Placentia Bay. (Photo: Carlb)
Grieg's salmon farm proposal stirs concerns and complaints
CANADA
Friday, March 18, 2016, 03:20 (GMT + 9)
The proposed plan made by Grieg NL Seafarms to set up a CAD 251-million massive sea cage salmon farming operation in Placentia Bayhas continue raising controversies.
Those questioning the firm's project, which has been planned to produce seven million smolts annually for a harvest of 33,000 tonnes of Atlantic salmon, argue it is a threat to wild Atlantic salmon. For that reason, the Atlantic Salmon Federation (ASF) and the Salmonid Council of Newfoundland and Labrador (SCNL) are calling for a full Environmental Impact Statement on it.
Those opposing the plan mention, among the risks it could pose, genetic interaction when fish escape, the spread of disease and sea lice infestation.
“Salmon populations along the south coast of Newfoundland have been designated as threatened by the Committee on the Status of Endangered Wildlife in Canada (COSEWIC) and are now being assessed for listing under the Species at Risk Act (SARA). These populations are not likely to cope very well with the impacts of this project,” points out SCNL President Don Hutchens.
In addition, Don Ivany, ASF’s Director of Programs in Newfoundland and Labrador, warns: “Furthermore, Grieg plans to use a foreign strain of salmon imported from Europe, which will result in significant genetic and biological damage to native wild salmon if these foreign-strain-salmon escape into nearby wild salmon rivers and breed with wild fish.”
Both experts stress that Grieg has not provided sufficient information on the methods they will use to control disease and parasites and explained that outbreaks of infectious salmon anemia (ISA) have occurred at aquaculture sites located along the migratory corridor of wild Atlantic salmon, which led to the slaughter of hundreds of thousands of farmed salmon in Newfoundland in 2012 and 2013.

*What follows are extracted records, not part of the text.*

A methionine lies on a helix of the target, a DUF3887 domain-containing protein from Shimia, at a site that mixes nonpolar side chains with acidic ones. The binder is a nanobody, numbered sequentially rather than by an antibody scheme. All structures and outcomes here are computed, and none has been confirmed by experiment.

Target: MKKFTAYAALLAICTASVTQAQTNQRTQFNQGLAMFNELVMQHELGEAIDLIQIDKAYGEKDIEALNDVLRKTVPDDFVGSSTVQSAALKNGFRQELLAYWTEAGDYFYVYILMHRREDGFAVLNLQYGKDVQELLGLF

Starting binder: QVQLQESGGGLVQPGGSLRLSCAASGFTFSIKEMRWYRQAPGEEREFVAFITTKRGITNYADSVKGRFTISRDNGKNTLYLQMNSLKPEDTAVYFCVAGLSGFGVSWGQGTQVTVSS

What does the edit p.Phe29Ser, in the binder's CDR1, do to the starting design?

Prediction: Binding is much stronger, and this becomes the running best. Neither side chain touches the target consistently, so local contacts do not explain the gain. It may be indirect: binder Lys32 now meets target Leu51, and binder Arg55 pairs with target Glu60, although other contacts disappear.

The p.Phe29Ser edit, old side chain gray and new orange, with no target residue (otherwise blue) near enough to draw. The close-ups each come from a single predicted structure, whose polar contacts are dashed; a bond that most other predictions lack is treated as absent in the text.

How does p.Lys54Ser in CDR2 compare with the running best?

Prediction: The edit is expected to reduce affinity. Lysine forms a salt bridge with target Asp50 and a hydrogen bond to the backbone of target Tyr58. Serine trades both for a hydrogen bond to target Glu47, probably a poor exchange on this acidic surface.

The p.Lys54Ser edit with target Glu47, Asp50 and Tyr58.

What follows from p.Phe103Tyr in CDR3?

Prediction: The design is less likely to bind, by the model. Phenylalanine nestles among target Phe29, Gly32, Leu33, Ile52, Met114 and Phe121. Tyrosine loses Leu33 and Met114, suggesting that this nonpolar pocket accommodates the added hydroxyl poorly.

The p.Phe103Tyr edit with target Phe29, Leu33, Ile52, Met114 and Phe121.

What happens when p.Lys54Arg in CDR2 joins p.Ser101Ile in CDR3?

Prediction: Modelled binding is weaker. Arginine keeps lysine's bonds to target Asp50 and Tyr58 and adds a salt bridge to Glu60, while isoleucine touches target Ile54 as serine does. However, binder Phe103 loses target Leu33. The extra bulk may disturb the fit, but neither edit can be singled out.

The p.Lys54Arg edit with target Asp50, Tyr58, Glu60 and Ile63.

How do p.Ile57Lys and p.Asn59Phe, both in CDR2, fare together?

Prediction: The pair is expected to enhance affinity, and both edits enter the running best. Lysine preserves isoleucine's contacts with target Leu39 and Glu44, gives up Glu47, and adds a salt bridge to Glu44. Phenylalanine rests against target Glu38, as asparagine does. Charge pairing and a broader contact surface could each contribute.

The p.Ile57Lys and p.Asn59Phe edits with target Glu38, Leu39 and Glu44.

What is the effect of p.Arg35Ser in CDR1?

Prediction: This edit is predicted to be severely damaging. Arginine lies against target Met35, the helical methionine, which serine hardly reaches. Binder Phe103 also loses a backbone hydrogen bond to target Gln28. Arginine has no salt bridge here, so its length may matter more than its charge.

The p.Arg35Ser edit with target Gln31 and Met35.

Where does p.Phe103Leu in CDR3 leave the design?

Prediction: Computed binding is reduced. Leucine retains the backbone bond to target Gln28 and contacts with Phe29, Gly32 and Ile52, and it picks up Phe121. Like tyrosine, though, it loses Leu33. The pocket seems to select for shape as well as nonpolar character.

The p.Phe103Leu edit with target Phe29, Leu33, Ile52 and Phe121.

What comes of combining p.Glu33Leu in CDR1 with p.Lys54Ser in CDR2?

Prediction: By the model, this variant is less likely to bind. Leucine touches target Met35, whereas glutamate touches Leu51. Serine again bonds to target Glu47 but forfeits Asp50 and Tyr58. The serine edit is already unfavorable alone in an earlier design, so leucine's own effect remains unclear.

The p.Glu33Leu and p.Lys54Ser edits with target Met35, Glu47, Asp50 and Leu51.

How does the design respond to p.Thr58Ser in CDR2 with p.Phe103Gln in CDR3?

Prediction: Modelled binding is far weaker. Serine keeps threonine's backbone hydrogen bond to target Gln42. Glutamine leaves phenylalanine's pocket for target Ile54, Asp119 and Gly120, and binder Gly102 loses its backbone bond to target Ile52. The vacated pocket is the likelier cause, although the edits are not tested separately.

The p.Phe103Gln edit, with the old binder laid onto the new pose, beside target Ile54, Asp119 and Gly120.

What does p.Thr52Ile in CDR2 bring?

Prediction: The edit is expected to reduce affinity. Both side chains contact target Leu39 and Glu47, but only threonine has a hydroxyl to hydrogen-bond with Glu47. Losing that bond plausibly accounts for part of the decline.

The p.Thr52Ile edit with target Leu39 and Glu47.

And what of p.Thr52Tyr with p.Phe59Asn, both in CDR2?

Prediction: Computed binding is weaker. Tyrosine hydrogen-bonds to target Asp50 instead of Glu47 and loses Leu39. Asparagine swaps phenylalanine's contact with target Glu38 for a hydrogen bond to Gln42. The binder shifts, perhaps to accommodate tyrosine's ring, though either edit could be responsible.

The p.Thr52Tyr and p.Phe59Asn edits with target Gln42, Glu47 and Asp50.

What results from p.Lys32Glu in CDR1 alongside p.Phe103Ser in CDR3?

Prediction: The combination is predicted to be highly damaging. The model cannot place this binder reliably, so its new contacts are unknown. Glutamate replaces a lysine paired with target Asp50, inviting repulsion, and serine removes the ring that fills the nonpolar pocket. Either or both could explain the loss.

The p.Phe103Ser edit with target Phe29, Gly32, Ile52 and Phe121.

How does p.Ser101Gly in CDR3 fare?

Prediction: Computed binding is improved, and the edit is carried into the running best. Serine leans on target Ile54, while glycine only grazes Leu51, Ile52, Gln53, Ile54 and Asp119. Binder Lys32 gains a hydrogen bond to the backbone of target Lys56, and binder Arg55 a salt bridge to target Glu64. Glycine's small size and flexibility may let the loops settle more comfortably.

The company, which operates salmon farms in Norway, Scotland and British Columbia, ensures it will use triploid salmon to prevent escapees from breeding in the wild.

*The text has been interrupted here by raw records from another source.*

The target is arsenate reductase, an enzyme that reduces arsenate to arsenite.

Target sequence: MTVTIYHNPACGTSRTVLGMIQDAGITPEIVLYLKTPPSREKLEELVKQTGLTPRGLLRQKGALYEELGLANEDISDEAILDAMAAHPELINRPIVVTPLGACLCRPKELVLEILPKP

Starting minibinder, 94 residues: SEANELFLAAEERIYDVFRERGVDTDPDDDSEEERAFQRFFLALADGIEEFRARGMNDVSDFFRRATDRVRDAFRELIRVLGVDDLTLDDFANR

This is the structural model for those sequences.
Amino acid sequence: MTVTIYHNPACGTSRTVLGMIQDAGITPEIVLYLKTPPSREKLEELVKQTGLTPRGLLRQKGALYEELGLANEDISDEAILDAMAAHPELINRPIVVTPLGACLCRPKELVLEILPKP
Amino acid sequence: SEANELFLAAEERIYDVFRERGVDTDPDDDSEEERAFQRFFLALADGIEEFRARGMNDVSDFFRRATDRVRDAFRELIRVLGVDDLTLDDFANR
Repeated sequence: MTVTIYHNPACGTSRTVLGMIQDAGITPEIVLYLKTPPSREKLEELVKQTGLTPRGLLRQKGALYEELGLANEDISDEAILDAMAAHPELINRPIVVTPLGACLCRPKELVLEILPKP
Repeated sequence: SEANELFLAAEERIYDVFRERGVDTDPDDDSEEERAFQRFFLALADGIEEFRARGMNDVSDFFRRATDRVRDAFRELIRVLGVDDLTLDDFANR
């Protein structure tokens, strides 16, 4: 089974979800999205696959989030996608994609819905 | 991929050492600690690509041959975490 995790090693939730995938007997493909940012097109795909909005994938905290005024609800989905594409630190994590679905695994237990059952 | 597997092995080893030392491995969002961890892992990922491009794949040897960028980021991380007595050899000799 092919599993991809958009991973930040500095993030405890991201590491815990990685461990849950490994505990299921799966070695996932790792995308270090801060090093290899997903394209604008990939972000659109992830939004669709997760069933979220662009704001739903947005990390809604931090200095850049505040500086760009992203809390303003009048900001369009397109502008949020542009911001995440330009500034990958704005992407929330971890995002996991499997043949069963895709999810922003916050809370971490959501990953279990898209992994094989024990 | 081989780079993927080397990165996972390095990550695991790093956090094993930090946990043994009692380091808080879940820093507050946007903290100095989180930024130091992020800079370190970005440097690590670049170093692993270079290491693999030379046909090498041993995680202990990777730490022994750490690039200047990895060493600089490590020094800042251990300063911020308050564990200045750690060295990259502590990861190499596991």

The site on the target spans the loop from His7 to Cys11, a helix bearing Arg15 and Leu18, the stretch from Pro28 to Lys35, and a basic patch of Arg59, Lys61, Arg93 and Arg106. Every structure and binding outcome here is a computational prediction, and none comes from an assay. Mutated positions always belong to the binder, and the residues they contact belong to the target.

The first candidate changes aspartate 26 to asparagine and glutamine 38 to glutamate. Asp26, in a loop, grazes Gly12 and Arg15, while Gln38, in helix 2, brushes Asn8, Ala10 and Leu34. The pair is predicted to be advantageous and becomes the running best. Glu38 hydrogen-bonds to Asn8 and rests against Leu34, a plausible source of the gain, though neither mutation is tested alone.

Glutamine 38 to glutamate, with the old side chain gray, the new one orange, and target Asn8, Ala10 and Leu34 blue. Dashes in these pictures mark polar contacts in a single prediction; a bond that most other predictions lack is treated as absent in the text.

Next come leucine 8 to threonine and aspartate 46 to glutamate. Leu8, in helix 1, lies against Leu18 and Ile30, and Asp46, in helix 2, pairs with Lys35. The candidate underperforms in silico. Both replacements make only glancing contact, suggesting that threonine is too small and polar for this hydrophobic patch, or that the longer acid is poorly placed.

In this regard, ASF and SCNL maintain that triploid salmon are not 100 per cent sterile and estimate that up to 280,000 fish - or four per cent of the total population - could be fertile with the potential for escape.
All in all, they argue that Grieg should abandon the proposal for sea cages and establish land-based operations instead, which eliminate the risk of farmed fish affecting marine wildlife.
“We believe the future of aquaculture in Newfoundland would be better served if they were to invest in land-based facilities to grow the fish all the way to market size rather than transferring the salmon to outdated and environmentally destructive sea cages,” Hutchens concludes.
Newfoundland‘s Minister of Environment and Conservation is open to receive Public comments on this proposal, for which the province has committed to funding CAD 45 million, until March 26.